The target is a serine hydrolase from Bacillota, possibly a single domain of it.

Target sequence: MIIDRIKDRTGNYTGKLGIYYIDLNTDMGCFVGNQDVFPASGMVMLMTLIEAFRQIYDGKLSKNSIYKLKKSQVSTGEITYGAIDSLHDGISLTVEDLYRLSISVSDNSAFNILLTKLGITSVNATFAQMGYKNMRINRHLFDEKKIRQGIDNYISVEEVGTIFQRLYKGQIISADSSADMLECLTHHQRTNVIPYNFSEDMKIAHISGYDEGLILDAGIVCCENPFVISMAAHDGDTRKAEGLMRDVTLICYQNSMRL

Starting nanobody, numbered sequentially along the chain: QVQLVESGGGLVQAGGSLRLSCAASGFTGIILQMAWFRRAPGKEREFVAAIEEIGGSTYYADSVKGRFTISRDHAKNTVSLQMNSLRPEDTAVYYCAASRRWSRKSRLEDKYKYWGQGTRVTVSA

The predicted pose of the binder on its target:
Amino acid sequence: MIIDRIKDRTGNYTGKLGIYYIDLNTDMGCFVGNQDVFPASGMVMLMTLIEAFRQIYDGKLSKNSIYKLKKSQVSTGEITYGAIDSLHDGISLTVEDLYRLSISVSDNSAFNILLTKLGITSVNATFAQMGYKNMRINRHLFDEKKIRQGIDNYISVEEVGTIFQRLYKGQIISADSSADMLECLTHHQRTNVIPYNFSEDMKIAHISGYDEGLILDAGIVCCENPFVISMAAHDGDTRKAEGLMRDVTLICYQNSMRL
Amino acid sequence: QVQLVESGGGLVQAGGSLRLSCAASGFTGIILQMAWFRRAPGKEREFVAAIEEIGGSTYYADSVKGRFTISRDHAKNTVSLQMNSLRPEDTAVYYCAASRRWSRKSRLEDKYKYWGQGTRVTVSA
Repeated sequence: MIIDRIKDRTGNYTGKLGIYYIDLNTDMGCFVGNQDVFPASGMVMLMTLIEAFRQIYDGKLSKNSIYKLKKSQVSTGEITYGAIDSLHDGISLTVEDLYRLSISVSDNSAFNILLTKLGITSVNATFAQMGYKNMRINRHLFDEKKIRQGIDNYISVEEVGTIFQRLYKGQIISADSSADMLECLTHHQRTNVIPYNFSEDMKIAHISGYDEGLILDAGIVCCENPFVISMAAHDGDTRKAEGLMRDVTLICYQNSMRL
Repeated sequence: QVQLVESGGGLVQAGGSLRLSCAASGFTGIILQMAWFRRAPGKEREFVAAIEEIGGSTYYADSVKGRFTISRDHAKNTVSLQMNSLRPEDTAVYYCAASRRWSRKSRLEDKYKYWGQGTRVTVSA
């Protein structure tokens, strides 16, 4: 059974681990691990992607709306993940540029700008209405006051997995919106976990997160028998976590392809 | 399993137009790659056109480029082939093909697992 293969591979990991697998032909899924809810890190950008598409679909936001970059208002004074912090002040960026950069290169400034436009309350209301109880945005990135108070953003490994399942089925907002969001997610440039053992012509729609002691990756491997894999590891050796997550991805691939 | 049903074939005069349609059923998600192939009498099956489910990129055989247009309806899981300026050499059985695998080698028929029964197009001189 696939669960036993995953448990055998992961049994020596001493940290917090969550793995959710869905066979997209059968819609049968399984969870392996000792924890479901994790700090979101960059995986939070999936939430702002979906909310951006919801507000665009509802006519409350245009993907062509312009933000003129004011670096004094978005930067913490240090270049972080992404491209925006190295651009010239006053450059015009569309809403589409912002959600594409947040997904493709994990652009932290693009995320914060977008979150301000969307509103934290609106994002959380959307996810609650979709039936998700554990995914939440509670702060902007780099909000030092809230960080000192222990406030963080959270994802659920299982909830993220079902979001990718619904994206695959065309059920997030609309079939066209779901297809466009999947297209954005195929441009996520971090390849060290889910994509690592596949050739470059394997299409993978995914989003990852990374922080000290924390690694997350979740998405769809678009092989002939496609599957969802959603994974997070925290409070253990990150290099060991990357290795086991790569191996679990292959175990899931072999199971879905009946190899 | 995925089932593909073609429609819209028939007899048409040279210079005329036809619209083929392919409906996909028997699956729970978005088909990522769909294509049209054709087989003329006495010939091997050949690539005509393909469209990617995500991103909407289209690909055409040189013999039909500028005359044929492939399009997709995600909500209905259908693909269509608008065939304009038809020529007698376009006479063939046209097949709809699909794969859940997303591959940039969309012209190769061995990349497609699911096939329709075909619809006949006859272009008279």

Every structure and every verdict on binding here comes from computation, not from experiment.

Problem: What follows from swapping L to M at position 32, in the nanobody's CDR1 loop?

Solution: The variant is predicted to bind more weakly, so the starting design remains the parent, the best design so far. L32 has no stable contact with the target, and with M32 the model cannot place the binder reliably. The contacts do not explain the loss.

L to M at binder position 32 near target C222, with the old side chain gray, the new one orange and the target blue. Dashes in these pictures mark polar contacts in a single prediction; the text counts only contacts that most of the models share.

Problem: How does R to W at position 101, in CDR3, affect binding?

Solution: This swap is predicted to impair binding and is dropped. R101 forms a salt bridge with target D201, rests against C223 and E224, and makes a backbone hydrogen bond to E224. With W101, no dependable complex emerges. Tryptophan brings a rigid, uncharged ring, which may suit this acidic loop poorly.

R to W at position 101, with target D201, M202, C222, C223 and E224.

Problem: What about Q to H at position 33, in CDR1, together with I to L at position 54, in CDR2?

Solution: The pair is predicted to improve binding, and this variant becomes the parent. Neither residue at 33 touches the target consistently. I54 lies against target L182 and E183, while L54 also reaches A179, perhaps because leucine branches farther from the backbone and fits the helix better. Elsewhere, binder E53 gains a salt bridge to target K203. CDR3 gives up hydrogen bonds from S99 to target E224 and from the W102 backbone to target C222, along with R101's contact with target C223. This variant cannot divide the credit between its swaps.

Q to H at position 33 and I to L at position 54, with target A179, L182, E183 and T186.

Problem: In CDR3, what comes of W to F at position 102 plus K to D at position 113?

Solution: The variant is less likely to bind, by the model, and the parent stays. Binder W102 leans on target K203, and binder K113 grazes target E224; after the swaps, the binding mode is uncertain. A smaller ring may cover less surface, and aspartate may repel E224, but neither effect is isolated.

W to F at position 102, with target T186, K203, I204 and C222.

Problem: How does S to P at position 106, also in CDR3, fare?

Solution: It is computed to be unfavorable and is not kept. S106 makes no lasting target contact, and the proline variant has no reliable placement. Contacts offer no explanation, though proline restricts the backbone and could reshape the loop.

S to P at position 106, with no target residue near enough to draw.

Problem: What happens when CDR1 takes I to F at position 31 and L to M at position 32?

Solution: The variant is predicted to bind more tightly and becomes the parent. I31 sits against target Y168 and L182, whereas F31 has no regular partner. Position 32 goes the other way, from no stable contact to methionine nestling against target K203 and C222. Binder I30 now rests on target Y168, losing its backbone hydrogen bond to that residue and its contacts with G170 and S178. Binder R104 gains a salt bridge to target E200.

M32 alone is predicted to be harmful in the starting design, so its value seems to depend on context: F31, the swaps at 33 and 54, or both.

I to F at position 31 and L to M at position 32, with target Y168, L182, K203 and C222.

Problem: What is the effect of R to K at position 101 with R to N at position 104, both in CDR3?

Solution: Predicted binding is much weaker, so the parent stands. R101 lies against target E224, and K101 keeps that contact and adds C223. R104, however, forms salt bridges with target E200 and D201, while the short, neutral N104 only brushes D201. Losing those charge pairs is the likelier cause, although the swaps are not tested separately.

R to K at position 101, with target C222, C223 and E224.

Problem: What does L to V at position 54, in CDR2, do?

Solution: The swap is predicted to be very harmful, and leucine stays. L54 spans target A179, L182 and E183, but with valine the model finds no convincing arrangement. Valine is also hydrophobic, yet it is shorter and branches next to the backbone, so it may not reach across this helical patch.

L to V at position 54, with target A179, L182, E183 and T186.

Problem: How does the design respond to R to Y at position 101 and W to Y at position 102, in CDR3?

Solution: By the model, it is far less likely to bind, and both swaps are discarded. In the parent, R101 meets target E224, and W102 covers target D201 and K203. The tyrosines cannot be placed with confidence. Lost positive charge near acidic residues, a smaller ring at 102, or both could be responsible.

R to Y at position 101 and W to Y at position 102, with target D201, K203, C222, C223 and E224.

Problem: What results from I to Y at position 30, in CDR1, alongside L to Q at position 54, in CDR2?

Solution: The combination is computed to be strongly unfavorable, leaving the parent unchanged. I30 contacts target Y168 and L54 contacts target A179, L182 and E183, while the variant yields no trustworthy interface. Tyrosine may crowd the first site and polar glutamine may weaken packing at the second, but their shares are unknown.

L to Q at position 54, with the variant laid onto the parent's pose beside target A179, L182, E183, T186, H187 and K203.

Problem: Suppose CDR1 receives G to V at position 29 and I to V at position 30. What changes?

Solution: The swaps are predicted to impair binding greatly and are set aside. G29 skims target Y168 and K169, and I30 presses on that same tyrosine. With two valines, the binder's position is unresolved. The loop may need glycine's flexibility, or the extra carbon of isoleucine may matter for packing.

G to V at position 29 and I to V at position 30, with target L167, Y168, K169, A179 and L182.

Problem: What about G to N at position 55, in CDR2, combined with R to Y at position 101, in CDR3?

**TASK DETAILS**
Set down precisely the lines above between the line holding "L to M at binder" and the line holding "Problem: What about Q", inclusive, and nothing beyond them.

**RESULT FOR THIS EXERCISE**
L to M at binder position 32 near target C222, with the old side chain gray, the new one orange and the target blue. Dashes in these pictures mark polar contacts in a single prediction; the text counts only contacts that most of the models share.

Problem: How does R to W at position 101, in CDR3, affect binding?

Solution: This swap is predicted to impair binding and is dropped. R101 forms a salt bridge with target D201, rests against C223 and E224, and makes a backbone hydrogen bond to E224. With W101, no dependable complex emerges. Tryptophan brings a rigid, uncharged ring, which may suit this acidic loop poorly.

R to W at position 101, with target D201, M202, C222, C223 and E224.

Problem: What about Q to H at position 33, in CDR1, together with I to L at position 54, in CDR2?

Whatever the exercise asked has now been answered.